Oriental bittersweet (Celastrus orbiculatus) is an introduced plant from Asia that was brought here primarily for reducing soil erosion and its fall display of colorful fruit.  It is the fruit that allows easy recognition in fall. It has become an invasive species in more than half of the eastern US.  It is a vining-type plant that can grow up and over herbaceous and woody plant material and cause their decline and die-back through shading.
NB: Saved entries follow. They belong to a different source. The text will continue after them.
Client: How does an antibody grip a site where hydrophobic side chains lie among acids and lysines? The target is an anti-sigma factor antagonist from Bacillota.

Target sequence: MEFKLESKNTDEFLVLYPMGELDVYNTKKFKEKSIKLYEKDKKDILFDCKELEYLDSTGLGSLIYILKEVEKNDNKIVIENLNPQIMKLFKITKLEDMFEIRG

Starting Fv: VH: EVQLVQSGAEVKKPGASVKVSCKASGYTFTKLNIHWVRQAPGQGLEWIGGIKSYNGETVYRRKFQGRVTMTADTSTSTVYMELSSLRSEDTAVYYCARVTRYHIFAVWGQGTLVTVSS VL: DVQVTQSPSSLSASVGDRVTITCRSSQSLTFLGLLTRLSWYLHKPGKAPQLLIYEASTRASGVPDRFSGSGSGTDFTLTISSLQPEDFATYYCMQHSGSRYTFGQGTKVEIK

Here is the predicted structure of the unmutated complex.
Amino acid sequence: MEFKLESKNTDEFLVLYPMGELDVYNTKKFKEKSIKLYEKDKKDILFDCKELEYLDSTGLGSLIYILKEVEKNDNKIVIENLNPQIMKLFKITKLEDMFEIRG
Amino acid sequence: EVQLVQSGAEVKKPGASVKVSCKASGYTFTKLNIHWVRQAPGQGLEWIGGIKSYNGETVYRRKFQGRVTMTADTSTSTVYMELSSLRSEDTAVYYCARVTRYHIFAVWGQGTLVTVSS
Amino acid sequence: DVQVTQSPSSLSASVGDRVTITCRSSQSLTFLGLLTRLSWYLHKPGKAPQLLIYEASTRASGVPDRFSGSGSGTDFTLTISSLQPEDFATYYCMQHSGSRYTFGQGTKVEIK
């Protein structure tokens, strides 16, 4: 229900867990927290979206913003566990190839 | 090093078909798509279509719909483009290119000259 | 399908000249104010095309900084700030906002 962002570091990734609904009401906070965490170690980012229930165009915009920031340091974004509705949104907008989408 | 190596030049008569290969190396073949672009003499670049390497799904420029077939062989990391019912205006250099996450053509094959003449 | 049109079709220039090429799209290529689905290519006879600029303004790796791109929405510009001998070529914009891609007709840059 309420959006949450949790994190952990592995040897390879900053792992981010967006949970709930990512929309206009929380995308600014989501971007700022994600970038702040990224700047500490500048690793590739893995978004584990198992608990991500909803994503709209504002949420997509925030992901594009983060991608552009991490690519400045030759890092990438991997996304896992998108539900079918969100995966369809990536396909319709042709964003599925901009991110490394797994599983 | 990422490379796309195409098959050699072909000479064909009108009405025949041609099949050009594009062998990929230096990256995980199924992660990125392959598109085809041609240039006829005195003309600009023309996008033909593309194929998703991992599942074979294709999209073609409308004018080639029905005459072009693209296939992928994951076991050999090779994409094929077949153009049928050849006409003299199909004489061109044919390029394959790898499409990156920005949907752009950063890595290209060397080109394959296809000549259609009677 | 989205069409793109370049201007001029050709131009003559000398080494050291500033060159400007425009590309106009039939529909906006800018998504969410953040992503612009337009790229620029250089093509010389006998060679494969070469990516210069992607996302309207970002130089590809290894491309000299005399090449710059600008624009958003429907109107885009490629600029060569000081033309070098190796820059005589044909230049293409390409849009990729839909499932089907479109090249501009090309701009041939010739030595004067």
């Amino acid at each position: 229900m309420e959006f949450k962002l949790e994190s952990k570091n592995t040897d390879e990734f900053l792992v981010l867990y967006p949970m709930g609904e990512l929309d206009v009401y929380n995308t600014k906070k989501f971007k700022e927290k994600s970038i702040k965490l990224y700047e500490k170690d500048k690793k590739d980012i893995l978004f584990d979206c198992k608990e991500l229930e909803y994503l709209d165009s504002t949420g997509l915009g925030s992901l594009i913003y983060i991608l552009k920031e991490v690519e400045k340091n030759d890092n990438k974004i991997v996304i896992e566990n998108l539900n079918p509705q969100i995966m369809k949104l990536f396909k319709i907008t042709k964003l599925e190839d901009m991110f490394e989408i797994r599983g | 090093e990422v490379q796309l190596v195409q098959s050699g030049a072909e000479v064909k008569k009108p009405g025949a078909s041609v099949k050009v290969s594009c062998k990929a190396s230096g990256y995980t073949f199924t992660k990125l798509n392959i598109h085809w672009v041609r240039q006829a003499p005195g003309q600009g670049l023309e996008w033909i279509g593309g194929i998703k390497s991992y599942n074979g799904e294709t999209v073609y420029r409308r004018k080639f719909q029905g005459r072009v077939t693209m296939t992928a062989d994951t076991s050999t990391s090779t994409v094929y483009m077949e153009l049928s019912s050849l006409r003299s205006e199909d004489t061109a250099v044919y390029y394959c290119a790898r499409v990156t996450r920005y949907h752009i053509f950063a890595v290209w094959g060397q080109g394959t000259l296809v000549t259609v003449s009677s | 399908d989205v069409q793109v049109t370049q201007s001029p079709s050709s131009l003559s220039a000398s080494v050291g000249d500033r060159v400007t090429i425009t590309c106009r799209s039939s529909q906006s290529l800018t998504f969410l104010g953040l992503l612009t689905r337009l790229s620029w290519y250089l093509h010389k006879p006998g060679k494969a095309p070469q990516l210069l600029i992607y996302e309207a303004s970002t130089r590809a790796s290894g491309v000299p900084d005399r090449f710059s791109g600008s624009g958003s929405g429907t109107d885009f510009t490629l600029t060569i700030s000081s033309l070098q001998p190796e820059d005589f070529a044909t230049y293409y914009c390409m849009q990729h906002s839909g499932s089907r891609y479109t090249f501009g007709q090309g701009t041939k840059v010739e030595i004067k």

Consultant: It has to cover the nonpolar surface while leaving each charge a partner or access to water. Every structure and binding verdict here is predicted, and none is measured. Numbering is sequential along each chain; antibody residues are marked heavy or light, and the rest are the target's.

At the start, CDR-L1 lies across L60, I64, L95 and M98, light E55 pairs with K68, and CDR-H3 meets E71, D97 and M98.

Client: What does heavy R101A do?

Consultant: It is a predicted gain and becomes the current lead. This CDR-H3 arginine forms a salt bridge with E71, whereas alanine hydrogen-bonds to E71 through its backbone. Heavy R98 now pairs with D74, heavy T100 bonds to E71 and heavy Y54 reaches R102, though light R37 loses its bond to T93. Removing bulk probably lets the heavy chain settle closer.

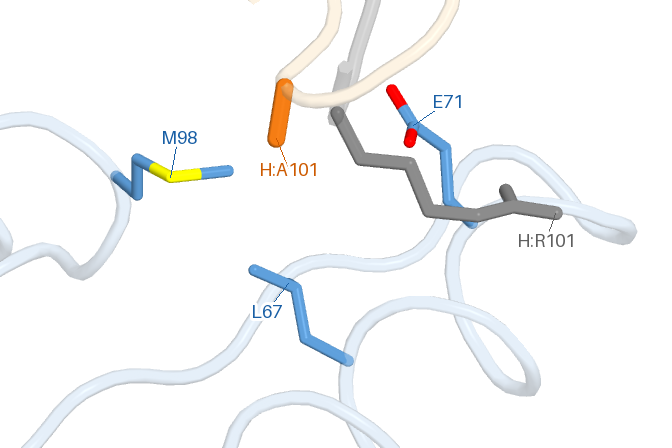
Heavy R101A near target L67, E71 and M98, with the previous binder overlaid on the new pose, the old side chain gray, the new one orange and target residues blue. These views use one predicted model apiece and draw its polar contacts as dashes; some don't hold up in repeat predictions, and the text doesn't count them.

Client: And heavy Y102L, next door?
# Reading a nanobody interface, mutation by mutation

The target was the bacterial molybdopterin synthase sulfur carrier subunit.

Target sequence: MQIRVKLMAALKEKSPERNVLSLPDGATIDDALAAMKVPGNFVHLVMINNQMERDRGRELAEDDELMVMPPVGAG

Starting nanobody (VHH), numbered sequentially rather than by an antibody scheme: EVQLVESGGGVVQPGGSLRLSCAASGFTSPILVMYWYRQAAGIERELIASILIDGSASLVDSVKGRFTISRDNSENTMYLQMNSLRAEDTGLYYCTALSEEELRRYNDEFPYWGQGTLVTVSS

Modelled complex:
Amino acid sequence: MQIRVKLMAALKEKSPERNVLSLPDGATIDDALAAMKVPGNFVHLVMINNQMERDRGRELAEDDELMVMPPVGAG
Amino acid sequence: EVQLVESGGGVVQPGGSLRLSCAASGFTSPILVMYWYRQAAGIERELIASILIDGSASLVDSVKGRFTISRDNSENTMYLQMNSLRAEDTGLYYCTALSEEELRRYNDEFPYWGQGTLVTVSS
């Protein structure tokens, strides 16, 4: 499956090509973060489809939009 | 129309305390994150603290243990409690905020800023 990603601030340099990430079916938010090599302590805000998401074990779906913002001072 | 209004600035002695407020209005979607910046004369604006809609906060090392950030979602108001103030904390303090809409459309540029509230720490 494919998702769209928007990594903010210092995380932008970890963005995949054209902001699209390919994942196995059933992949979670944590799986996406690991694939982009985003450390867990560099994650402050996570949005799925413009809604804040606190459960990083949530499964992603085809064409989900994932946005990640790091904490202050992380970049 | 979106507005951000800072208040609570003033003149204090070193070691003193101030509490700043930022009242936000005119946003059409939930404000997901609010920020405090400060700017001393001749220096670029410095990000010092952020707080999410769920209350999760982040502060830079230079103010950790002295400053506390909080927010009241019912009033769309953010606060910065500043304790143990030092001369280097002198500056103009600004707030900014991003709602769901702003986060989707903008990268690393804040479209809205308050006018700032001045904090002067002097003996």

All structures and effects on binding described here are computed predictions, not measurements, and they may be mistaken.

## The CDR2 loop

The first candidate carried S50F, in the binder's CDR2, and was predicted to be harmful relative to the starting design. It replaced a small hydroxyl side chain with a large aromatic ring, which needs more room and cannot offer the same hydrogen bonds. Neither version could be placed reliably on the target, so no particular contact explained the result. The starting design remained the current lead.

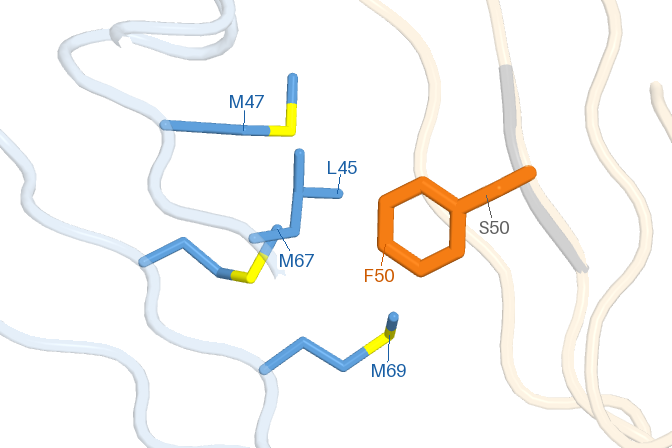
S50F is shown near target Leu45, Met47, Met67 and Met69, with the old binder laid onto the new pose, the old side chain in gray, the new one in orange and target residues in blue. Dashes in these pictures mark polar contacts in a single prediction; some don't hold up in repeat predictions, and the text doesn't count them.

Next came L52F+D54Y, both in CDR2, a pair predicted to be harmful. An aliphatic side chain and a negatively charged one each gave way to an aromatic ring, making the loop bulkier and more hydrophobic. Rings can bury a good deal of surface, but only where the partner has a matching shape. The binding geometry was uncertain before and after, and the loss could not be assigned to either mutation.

Vines, as they wrap around woody trees and shrubs can girdle branches and trunks causing die-back.  Trees overgrown with bittersweet become more susceptible to wind damage (breakage and uprooting) due to the extra weight on trees.  It is displacing our native bittersweet (Celastrus scandens) through over competing and hybridizing.
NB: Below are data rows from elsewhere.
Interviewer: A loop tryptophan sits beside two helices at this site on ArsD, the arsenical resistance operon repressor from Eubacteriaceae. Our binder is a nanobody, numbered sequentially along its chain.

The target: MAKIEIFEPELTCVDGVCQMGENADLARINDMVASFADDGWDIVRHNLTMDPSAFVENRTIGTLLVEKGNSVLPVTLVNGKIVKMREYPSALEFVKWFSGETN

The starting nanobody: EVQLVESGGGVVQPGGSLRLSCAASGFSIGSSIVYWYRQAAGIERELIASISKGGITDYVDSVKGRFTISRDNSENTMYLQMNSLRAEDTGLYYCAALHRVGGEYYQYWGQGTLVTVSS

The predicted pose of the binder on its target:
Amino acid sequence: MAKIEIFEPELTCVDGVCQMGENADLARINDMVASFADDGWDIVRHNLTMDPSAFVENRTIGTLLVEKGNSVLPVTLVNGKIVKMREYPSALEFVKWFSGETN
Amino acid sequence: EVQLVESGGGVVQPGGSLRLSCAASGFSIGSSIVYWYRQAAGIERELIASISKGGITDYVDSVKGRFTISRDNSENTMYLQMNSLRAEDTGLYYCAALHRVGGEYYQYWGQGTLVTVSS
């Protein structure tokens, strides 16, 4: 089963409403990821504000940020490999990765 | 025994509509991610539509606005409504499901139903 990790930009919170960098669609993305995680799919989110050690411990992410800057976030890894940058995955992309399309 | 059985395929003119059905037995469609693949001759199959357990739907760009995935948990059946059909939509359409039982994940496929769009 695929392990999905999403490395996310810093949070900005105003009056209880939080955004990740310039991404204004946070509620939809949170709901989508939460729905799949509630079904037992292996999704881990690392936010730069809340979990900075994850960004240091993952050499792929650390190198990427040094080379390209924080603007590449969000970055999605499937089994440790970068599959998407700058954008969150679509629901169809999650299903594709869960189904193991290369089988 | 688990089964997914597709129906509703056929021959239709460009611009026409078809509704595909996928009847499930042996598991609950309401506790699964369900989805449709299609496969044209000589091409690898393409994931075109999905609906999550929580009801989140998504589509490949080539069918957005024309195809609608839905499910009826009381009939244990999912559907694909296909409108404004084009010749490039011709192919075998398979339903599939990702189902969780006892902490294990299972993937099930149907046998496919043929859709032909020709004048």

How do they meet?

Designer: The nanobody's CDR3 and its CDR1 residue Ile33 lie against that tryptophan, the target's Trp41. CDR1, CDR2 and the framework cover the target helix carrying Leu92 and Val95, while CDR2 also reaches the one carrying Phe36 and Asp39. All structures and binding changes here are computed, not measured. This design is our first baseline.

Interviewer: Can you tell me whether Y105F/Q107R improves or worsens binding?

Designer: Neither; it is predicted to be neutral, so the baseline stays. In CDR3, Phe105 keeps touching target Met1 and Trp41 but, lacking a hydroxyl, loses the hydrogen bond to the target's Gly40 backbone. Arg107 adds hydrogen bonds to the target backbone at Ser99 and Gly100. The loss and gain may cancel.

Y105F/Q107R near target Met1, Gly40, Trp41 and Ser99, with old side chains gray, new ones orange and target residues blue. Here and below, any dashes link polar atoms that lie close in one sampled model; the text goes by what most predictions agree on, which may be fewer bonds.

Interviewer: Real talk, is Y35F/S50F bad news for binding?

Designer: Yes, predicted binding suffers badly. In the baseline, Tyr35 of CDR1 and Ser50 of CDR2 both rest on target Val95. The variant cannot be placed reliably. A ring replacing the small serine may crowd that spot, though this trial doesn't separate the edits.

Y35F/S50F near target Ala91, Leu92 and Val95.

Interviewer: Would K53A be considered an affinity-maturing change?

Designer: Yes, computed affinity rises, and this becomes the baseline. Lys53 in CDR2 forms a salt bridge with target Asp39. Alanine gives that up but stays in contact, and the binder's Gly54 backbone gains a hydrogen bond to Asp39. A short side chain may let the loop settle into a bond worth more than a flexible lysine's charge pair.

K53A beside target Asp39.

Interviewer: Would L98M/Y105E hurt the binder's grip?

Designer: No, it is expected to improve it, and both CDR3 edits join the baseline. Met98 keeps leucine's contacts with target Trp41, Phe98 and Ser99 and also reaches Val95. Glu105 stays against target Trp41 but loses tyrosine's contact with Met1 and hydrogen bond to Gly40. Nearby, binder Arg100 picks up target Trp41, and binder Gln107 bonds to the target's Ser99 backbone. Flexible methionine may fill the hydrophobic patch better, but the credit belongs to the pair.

Oriental bittersweet produces fruit at leaf axils along stem

The 2 species can be differentiated when in fruit as American bittersweet only has fruit at the ends of growth whereas Oriental bittersweet bears fruit along its stems.  Oriental bittersweet has alternate branching, finely serrated leaf margins with leaves around 2-5” long, reddish-brown stems when young that turn gray with lenticels as they age and yellow fruit capsules that break open to reveal to orange to red arils that contain seed.

Oriental bittersweet spreads by both seeds eaten and dropped by birds and vegetatively via root suckering. Seed can remain viable for several years in soils. Plants tend to be dioecious (male and female plants). Control requires either 1) pulling of plants/vines as cut vines will re-sprout (keep in mind that if a section of root breaks off the remaining section may re-sprout) 2) cutting larger vines near the ground and treating the cut surface with a systemic herbicide like Roundup or 3) spraying of smaller plants or plants that have been cut back over the foliage from mid-summer to fall. The key to managing oriental bittersweet, like any invasive, is preventing seed production.

Recognition of young plants aids control

Existing vines/plants will require eradication by physical or chemical means. It will take a minimum of a few years (or more depending on size of area) for the existing seed in soils to sprout to get a problem under control assuming fruit production is halted.